- [Exercise prompt]: Output the span of lines from the one that contains "R23I near target Glu78, Tyr112 and Tyr117." through the end of the records, inclusive, exactly as written and free of pictures.

[Records from a data collection]
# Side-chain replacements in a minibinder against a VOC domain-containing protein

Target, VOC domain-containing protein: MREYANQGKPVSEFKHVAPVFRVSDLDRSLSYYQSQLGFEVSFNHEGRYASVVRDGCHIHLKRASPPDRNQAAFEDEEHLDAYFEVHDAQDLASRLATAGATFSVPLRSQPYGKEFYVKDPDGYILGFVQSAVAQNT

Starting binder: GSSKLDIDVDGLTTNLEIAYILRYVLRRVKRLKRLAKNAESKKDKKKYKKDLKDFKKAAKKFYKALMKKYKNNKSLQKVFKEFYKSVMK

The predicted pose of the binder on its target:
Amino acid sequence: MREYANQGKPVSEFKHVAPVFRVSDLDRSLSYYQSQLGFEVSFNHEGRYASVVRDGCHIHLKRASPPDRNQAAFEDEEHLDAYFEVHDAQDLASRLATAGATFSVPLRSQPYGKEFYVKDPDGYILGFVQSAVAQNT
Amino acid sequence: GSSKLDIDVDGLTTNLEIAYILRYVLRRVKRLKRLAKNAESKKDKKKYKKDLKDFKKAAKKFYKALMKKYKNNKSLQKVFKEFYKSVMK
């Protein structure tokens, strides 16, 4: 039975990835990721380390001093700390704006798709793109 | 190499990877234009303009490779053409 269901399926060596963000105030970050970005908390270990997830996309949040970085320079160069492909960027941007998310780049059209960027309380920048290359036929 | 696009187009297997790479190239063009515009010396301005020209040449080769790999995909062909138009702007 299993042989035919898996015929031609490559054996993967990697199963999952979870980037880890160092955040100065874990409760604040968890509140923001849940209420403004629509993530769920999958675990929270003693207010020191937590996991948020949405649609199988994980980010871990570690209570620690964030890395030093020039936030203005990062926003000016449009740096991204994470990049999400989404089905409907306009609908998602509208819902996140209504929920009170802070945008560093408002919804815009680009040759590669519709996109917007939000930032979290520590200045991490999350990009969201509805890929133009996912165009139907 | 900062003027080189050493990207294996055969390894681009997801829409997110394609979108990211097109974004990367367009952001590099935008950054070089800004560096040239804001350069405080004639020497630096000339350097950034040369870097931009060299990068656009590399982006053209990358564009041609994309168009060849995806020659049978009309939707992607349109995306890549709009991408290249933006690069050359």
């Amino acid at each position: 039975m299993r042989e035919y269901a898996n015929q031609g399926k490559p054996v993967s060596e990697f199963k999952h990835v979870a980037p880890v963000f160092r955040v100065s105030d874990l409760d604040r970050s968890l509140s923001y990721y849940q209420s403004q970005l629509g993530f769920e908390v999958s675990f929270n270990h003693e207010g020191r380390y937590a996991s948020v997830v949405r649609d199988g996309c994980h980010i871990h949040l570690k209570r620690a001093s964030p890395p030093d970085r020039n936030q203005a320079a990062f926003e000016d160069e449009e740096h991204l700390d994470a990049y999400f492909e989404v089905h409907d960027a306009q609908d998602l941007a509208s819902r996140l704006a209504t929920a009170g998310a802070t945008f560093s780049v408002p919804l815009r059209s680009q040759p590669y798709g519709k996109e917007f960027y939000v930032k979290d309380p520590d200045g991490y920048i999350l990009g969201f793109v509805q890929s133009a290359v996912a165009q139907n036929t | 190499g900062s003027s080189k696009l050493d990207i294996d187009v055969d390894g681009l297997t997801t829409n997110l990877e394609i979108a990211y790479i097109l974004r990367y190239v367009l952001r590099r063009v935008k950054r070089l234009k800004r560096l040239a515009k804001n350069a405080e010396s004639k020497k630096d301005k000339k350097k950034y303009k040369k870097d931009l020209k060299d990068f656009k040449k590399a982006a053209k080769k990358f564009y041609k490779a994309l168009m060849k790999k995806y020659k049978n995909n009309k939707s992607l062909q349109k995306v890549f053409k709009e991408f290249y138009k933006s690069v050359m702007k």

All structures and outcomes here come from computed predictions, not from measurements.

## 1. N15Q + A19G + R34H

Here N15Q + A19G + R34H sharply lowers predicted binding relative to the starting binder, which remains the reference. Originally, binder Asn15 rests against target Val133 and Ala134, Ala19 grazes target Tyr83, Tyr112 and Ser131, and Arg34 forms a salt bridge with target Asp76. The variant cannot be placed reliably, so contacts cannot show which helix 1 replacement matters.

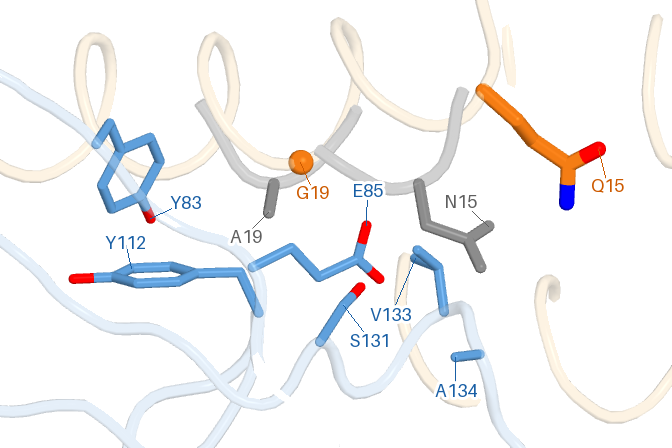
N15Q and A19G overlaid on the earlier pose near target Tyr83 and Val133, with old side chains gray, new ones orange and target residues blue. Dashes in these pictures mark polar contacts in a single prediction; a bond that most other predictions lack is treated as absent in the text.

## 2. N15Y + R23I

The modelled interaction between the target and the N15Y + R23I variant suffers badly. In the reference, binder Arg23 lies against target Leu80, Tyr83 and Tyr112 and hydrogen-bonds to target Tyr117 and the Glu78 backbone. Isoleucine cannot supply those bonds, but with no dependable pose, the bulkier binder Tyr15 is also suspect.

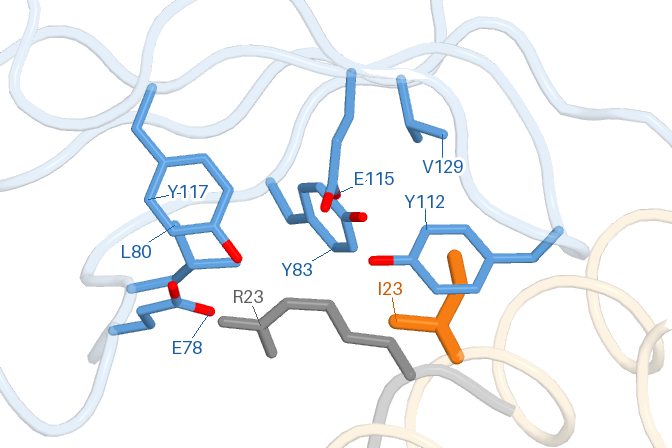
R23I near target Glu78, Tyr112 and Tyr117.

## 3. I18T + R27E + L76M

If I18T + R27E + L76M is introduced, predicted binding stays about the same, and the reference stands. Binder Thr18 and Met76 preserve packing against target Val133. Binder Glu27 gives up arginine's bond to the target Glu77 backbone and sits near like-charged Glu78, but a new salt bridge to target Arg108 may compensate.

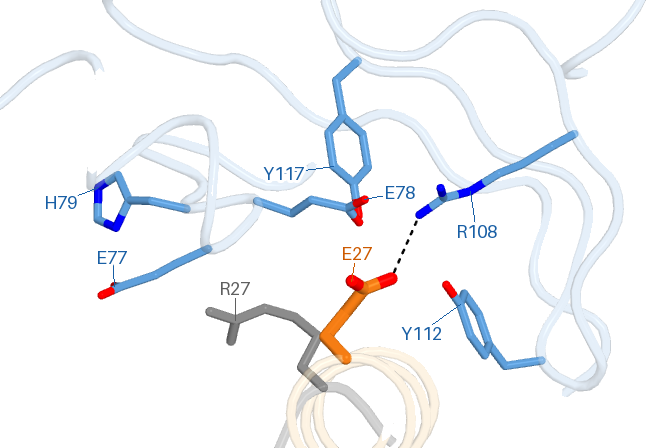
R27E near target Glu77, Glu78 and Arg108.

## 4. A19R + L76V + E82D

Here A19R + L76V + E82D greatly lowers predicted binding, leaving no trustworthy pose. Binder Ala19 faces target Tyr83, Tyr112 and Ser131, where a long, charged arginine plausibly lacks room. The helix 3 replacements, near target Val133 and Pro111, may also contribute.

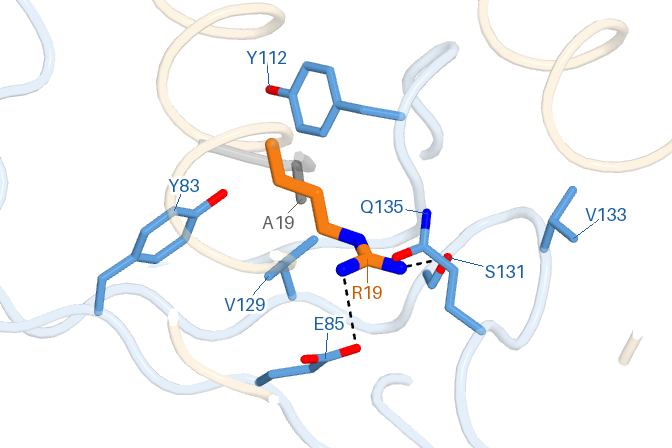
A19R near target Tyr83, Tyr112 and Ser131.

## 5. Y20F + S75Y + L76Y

- [Exercise output]:
R23I near target Glu78, Tyr112 and Tyr117.

## 3. I18T + R27E + L76M

If I18T + R27E + L76M is introduced, predicted binding stays about the same, and the reference stands. Binder Thr18 and Met76 preserve packing against target Val133. Binder Glu27 gives up arginine's bond to the target Glu77 backbone and sits near like-charged Glu78, but a new salt bridge to target Arg108 may compensate.

R27E near target Glu77, Glu78 and Arg108.

## 4. A19R + L76V + E82D

Here A19R + L76V + E82D greatly lowers predicted binding, leaving no trustworthy pose. Binder Ala19 faces target Tyr83, Tyr112 and Ser131, where a long, charged arginine plausibly lacks room. The helix 3 replacements, near target Val133 and Pro111, may also contribute.

A19R near target Tyr83, Tyr112 and Ser131.

## 5. Y20F + S75Y + L76Y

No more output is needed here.